_Problem statement_
Using the records below, write out again exactly the lines that begin at the line containing "## The starting design and its target" and end at the line containing "Predicted complex (target, then", and no other lines.

★ ★ ★

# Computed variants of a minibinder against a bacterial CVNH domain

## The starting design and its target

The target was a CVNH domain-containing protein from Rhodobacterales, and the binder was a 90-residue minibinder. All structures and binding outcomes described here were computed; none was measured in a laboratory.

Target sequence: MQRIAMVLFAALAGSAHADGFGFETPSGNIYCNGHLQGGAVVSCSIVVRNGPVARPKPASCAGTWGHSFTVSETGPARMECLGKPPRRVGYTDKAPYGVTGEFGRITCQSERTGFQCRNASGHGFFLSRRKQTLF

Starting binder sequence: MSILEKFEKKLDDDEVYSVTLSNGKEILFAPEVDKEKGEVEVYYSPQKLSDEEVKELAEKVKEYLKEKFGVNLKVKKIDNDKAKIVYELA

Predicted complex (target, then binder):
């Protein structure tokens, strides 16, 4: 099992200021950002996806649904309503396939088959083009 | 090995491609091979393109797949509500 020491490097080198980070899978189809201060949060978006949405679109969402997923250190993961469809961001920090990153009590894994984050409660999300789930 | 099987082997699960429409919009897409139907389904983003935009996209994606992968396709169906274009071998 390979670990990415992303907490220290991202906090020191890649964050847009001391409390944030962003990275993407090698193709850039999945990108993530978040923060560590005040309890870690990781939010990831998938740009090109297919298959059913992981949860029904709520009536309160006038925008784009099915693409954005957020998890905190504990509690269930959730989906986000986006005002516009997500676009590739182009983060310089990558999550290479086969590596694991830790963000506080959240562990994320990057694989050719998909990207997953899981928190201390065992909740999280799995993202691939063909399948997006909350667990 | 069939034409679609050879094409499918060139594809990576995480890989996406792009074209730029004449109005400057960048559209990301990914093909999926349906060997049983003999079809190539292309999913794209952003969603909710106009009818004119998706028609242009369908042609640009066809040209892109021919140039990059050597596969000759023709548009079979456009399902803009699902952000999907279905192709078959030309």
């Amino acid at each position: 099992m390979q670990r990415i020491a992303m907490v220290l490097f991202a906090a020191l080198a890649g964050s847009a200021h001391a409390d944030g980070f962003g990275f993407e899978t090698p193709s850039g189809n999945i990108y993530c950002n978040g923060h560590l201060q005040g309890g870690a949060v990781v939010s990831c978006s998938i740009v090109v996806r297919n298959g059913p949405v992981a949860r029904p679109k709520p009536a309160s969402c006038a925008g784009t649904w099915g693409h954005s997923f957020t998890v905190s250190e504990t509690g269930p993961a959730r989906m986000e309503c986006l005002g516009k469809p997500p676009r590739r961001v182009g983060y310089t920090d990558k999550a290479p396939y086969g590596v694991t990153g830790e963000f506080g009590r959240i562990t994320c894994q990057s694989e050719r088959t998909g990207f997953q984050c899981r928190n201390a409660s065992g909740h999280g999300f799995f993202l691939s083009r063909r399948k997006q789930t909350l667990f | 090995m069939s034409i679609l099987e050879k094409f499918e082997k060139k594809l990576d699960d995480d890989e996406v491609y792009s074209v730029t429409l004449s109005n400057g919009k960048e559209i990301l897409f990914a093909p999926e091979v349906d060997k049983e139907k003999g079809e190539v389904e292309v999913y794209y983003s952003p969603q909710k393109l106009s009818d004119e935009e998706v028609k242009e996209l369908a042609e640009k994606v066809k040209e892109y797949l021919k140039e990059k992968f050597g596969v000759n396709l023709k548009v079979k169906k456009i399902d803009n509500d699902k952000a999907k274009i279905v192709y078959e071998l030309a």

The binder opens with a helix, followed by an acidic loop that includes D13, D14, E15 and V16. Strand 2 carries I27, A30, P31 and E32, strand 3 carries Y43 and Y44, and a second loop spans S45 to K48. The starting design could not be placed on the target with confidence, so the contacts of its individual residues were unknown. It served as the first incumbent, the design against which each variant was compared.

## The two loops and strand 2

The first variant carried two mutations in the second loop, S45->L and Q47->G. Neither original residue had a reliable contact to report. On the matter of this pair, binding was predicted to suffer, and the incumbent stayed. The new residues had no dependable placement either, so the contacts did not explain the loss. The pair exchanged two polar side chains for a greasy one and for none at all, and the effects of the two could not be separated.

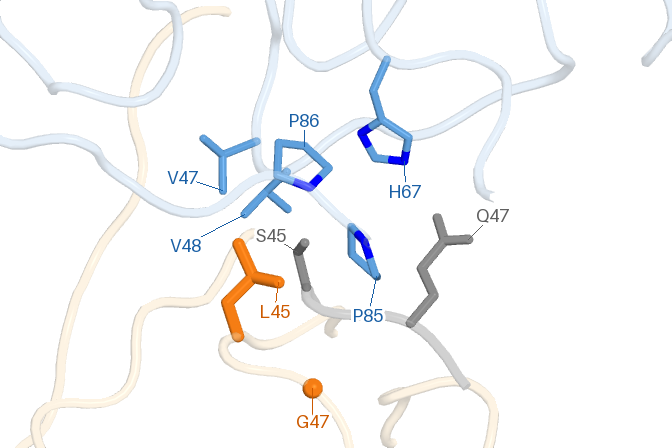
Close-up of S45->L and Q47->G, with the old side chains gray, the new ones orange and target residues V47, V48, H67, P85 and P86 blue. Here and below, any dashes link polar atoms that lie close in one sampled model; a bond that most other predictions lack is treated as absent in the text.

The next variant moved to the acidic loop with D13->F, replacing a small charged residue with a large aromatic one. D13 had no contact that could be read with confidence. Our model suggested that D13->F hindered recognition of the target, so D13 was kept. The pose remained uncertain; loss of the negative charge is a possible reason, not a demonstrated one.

★ ★ ★

_Exercise solution_
## The starting design and its target

The target was a CVNH domain-containing protein from Rhodobacterales, and the binder was a 90-residue minibinder. All structures and binding outcomes described here were computed; none was measured in a laboratory.

Target sequence: MQRIAMVLFAALAGSAHADGFGFETPSGNIYCNGHLQGGAVVSCSIVVRNGPVARPKPASCAGTWGHSFTVSETGPARMECLGKPPRRVGYTDKAPYGVTGEFGRITCQSERTGFQCRNASGHGFFLSRRKQTLF

Starting binder sequence: MSILEKFEKKLDDDEVYSVTLSNGKEILFAPEVDKEKGEVEVYYSPQKLSDEEVKELAEKVKEYLKEKFGVNLKVKKIDNDKAKIVYELA

Predicted complex (target, then binder):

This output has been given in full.